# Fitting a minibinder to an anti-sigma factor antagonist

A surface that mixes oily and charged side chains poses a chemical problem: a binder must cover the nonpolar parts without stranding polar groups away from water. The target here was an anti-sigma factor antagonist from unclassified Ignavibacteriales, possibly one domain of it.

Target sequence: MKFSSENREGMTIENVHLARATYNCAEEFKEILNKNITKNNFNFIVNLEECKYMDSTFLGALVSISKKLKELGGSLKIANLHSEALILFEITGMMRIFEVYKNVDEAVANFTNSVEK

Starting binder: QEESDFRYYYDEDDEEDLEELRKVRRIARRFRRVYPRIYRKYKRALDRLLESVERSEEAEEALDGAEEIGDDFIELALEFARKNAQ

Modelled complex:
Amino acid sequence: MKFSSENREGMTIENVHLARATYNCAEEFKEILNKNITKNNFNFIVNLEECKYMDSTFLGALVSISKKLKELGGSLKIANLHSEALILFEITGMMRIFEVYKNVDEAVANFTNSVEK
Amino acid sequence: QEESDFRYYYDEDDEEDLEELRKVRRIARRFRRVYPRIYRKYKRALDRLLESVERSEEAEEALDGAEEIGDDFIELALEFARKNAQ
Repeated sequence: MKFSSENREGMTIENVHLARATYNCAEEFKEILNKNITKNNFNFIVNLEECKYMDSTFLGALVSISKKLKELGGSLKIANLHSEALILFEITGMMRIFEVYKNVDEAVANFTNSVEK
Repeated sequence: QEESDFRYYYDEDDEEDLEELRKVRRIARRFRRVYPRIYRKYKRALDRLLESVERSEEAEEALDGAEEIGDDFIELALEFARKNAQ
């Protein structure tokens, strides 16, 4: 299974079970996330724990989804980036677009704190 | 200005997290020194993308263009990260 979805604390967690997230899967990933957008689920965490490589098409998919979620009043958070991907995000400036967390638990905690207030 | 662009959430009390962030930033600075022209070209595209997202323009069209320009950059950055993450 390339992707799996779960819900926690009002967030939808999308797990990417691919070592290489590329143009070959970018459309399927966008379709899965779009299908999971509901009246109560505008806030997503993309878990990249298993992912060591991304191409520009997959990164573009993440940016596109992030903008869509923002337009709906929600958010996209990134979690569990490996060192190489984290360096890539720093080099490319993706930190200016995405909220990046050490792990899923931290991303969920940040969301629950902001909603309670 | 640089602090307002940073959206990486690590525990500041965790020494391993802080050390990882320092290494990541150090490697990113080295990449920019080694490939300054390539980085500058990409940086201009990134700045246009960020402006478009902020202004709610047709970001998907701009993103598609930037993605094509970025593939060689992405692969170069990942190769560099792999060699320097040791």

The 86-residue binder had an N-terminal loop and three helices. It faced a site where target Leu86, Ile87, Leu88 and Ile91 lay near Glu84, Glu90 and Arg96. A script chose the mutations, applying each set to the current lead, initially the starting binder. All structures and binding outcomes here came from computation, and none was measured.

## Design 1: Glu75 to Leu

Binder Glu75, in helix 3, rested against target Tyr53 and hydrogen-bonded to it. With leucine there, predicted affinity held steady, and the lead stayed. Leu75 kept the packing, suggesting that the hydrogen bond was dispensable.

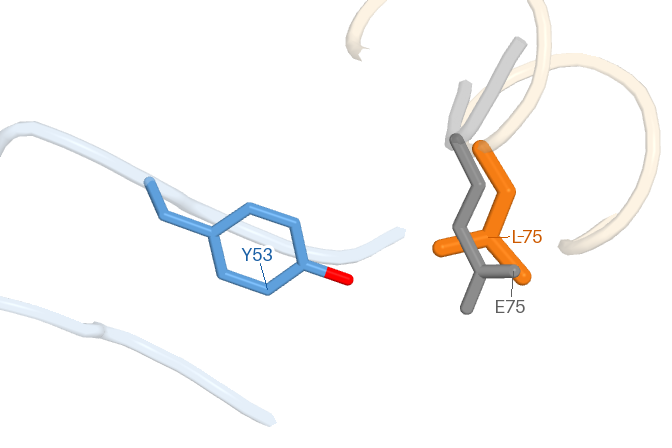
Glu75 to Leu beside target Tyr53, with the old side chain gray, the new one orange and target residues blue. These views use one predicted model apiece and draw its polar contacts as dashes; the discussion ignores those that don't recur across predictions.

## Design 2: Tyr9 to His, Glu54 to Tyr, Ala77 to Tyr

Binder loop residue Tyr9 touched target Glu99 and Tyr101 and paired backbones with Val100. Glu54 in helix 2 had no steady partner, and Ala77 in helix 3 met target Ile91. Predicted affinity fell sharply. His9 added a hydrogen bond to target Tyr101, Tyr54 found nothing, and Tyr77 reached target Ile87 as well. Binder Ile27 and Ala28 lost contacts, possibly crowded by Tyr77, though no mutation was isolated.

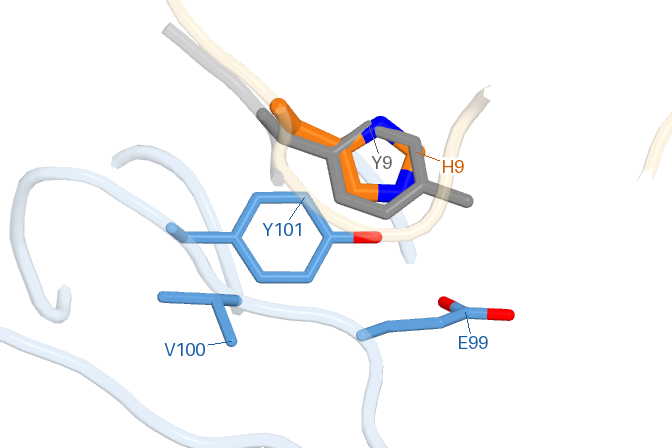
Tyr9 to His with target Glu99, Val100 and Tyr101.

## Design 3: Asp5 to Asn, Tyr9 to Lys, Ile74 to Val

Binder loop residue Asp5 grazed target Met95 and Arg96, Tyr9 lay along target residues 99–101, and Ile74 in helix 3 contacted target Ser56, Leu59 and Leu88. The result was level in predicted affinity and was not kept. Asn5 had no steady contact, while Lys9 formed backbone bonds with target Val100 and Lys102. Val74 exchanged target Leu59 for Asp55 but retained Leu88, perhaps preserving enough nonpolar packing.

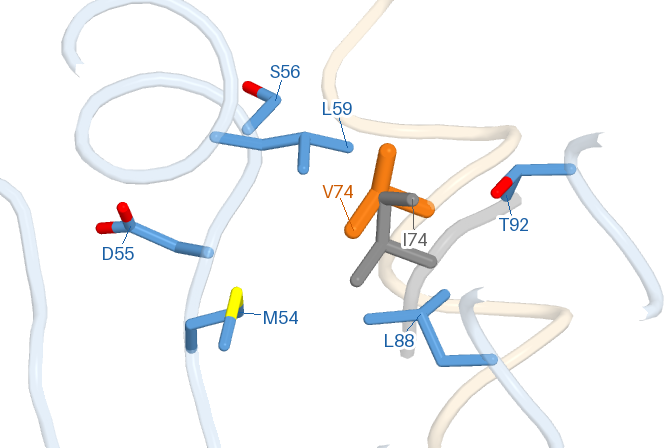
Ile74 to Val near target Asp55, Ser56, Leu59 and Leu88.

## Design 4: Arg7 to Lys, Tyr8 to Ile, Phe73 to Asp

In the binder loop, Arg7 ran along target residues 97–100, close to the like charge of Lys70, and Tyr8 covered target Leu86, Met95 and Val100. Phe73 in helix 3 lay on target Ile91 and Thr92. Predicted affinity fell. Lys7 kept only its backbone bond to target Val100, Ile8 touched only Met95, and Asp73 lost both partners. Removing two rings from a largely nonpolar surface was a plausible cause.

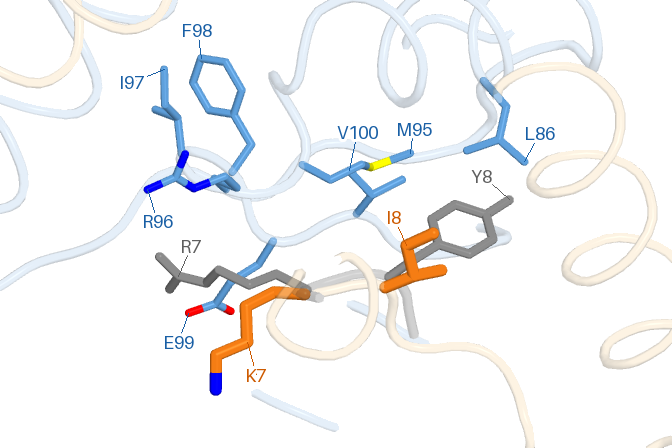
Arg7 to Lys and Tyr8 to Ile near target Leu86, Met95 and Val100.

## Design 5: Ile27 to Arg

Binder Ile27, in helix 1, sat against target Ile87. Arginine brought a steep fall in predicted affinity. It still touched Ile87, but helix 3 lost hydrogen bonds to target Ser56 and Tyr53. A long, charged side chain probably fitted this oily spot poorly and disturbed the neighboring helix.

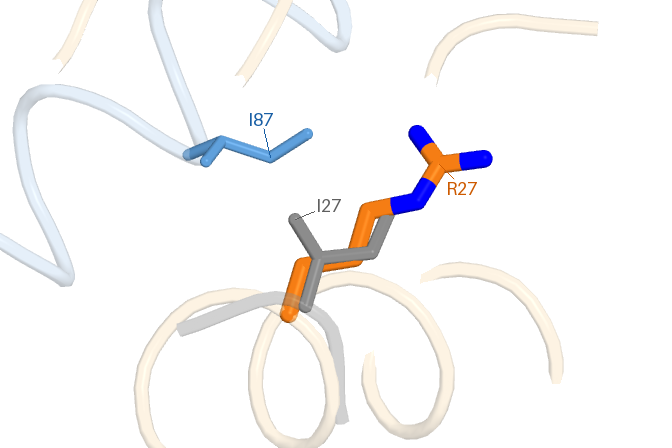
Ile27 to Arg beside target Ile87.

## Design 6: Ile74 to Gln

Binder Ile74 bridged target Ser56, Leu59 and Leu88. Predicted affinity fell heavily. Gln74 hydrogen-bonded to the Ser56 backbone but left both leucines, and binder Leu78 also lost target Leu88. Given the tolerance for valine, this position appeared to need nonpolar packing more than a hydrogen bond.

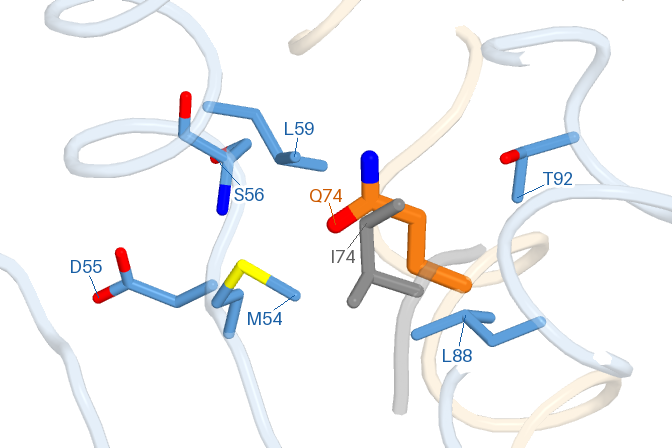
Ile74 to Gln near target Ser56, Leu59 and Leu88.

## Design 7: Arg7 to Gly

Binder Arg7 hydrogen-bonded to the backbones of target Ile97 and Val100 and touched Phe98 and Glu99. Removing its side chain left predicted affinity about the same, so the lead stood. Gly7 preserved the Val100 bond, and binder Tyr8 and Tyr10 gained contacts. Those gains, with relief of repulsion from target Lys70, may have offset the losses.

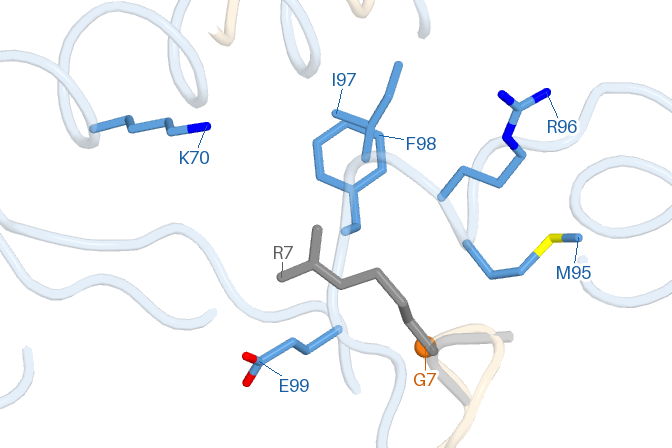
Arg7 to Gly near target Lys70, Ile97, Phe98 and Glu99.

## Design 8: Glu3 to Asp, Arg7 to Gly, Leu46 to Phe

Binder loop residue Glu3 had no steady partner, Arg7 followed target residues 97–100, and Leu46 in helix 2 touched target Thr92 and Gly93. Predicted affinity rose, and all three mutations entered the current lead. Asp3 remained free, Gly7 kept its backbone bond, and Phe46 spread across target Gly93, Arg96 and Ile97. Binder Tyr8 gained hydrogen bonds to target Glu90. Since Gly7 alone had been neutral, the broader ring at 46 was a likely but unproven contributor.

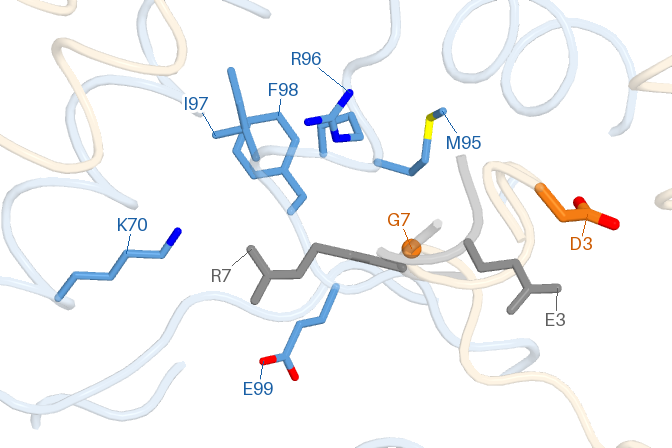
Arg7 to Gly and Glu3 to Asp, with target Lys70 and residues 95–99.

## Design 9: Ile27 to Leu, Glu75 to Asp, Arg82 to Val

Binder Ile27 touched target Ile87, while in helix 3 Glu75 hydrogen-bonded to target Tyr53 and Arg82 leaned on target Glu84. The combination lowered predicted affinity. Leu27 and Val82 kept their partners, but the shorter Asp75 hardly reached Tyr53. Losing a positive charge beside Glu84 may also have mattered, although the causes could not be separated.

+--

— What the task asks —
Strip out the pictures and quote the remaining data word for word.

— Written response —
# Fitting a minibinder to an anti-sigma factor antagonist

A surface that mixes oily and charged side chains poses a chemical problem: a binder must cover the nonpolar parts without stranding polar groups away from water. The target here was an anti-sigma factor antagonist from unclassified Ignavibacteriales, possibly one domain of it.

Target sequence: MKFSSENREGMTIENVHLARATYNCAEEFKEILNKNITKNNFNFIVNLEECKYMDSTFLGALVSISKKLKELGGSLKIANLHSEALILFEITGMMRIFEVYKNVDEAVANFTNSVEK

Starting binder: QEESDFRYYYDEDDEEDLEELRKVRRIARRFRRVYPRIYRKYKRALDRLLESVERSEEAEEALDGAEEIGDDFIELALEFARKNAQ

Modelled complex:
Amino acid sequence: MKFSSENREGMTIENVHLARATYNCAEEFKEILNKNITKNNFNFIVNLEECKYMDSTFLGALVSISKKLKELGGSLKIANLHSEALILFEITGMMRIFEVYKNVDEAVANFTNSVEK
Amino acid sequence: QEESDFRYYYDEDDEEDLEELRKVRRIARRFRRVYPRIYRKYKRALDRLLESVERSEEAEEALDGAEEIGDDFIELALEFARKNAQ
Repeated sequence: MKFSSENREGMTIENVHLARATYNCAEEFKEILNKNITKNNFNFIVNLEECKYMDSTFLGALVSISKKLKELGGSLKIANLHSEALILFEITGMMRIFEVYKNVDEAVANFTNSVEK
Repeated sequence: QEESDFRYYYDEDDEEDLEELRKVRRIARRFRRVYPRIYRKYKRALDRLLESVERSEEAEEALDGAEEIGDDFIELALEFARKNAQ
């Protein structure tokens, strides 16, 4: 299974079970996330724990989804980036677009704190 | 200005997290020194993308263009990260 979805604390967690997230899967990933957008689920965490490589098409998919979620009043958070991907995000400036967390638990905690207030 | 662009959430009390962030930033600075022209070209595209997202323009069209320009950059950055993450 390339992707799996779960819900926690009002967030939808999308797990990417691919070592290489590329143009070959970018459309399927966008379709899965779009299908999971509901009246109560505008806030997503993309878990990249298993992912060591991304191409520009997959990164573009993440940016596109992030903008869509923002337009709906929600958010996209990134979690569990490996060192190489984290360096890539720093080099490319993706930190200016995405909220990046050490792990899923931290991303969920940040969301629950902001909603309670 | 640089602090307002940073959206990486690590525990500041965790020494391993802080050390990882320092290494990541150090490697990113080295990449920019080694490939300054390539980085500058990409940086201009990134700045246009960020402006478009902020202004709610047709970001998907701009993103598609930037993605094509970025593939060689992405692969170069990942190769560099792999060699320097040791």

The 86-residue binder had an N-terminal loop and three helices. It faced a site where target Leu86, Ile87, Leu88 and Ile91 lay near Glu84, Glu90 and Arg96. A script chose the mutations, applying each set to the current lead, initially the starting binder. All structures and binding outcomes here came from computation, and none was measured.

## Design 1: Glu75 to Leu

Binder Glu75, in helix 3, rested against target Tyr53 and hydrogen-bonded to it. With leucine there, predicted affinity held steady, and the lead stayed. Leu75 kept the packing, suggesting that the hydrogen bond was dispensable.

Glu75 to Leu beside target Tyr53, with the old side chain gray, the new one orange and target residues blue. These views use one predicted model apiece and draw its polar contacts as dashes; the discussion ignores those that don't recur across predictions.

## Design 2: Tyr9 to His, Glu54 to Tyr, Ala77 to Tyr

Binder loop residue Tyr9 touched target Glu99 and Tyr101 and paired backbones with Val100. Glu54 in helix 2 had no steady partner, and Ala77 in helix 3 met target Ile91. Predicted affinity fell sharply. His9 added a hydrogen bond to target Tyr101, Tyr54 found nothing, and Tyr77 reached target Ile87 as well. Binder Ile27 and Ala28 lost contacts, possibly crowded by Tyr77, though no mutation was isolated.

Tyr9 to His with target Glu99, Val100 and Tyr101.

## Design 3: Asp5 to Asn, Tyr9 to Lys, Ile74 to Val

Binder loop residue Asp5 grazed target Met95 and Arg96, Tyr9 lay along target residues 99–101, and Ile74 in helix 3 contacted target Ser56, Leu59 and Leu88. The result was level in predicted affinity and was not kept. Asn5 had no steady contact, while Lys9 formed backbone bonds with target Val100 and Lys102. Val74 exchanged target Leu59 for Asp55 but retained Leu88, perhaps preserving enough nonpolar packing.

Ile74 to Val near target Asp55, Ser56, Leu59 and Leu88.

## Design 4: Arg7 to Lys, Tyr8 to Ile, Phe73 to Asp

In the binder loop, Arg7 ran along target residues 97–100, close to the like charge of Lys70, and Tyr8 covered target Leu86, Met95 and Val100. Phe73 in helix 3 lay on target Ile91 and Thr92. Predicted affinity fell. Lys7 kept only its backbone bond to target Val100, Ile8 touched only Met95, and Asp73 lost both partners. Removing two rings from a largely nonpolar surface was a plausible cause.

Arg7 to Lys and Tyr8 to Ile near target Leu86, Met95 and Val100.

## Design 5: Ile27 to Arg

Binder Ile27, in helix 1, sat against target Ile87. Arginine brought a steep fall in predicted affinity. It still touched Ile87, but helix 3 lost hydrogen bonds to target Ser56 and Tyr53. A long, charged side chain probably fitted this oily spot poorly and disturbed the neighboring helix.

Ile27 to Arg beside target Ile87.

## Design 6: Ile74 to Gln

Binder Ile74 bridged target Ser56, Leu59 and Leu88. Predicted affinity fell heavily. Gln74 hydrogen-bonded to the Ser56 backbone but left both leucines, and binder Leu78 also lost target Leu88. Given the tolerance for valine, this position appeared to need nonpolar packing more than a hydrogen bond.

Ile74 to Gln near target Ser56, Leu59 and Leu88.

## Design 7: Arg7 to Gly

Binder Arg7 hydrogen-bonded to the backbones of target Ile97 and Val100 and touched Phe98 and Glu99. Removing its side chain left predicted affinity about the same, so the lead stood. Gly7 preserved the Val100 bond, and binder Tyr8 and Tyr10 gained contacts. Those gains, with relief of repulsion from target Lys70, may have offset the losses.

Arg7 to Gly near target Lys70, Ile97, Phe98 and Glu99.

## Design 8: Glu3 to Asp, Arg7 to Gly, Leu46 to Phe

Binder loop residue Glu3 had no steady partner, Arg7 followed target residues 97–100, and Leu46 in helix 2 touched target Thr92 and Gly93. Predicted affinity rose, and all three mutations entered the current lead. Asp3 remained free, Gly7 kept its backbone bond, and Phe46 spread across target Gly93, Arg96 and Ile97. Binder Tyr8 gained hydrogen bonds to target Glu90. Since Gly7 alone had been neutral, the broader ring at 46 was a likely but unproven contributor.

Arg7 to Gly and Glu3 to Asp, with target Lys70 and residues 95–99.

## Design 9: Ile27 to Leu, Glu75 to Asp, Arg82 to Val

Binder Ile27 touched target Ile87, while in helix 3 Glu75 hydrogen-bonded to target Tyr53 and Arg82 leaned on target Glu84. The combination lowered predicted affinity. Leu27 and Val82 kept their partners, but the shorter Asp75 hardly reached Tyr53. Losing a positive charge beside Glu84 may also have mattered, although the causes could not be separated.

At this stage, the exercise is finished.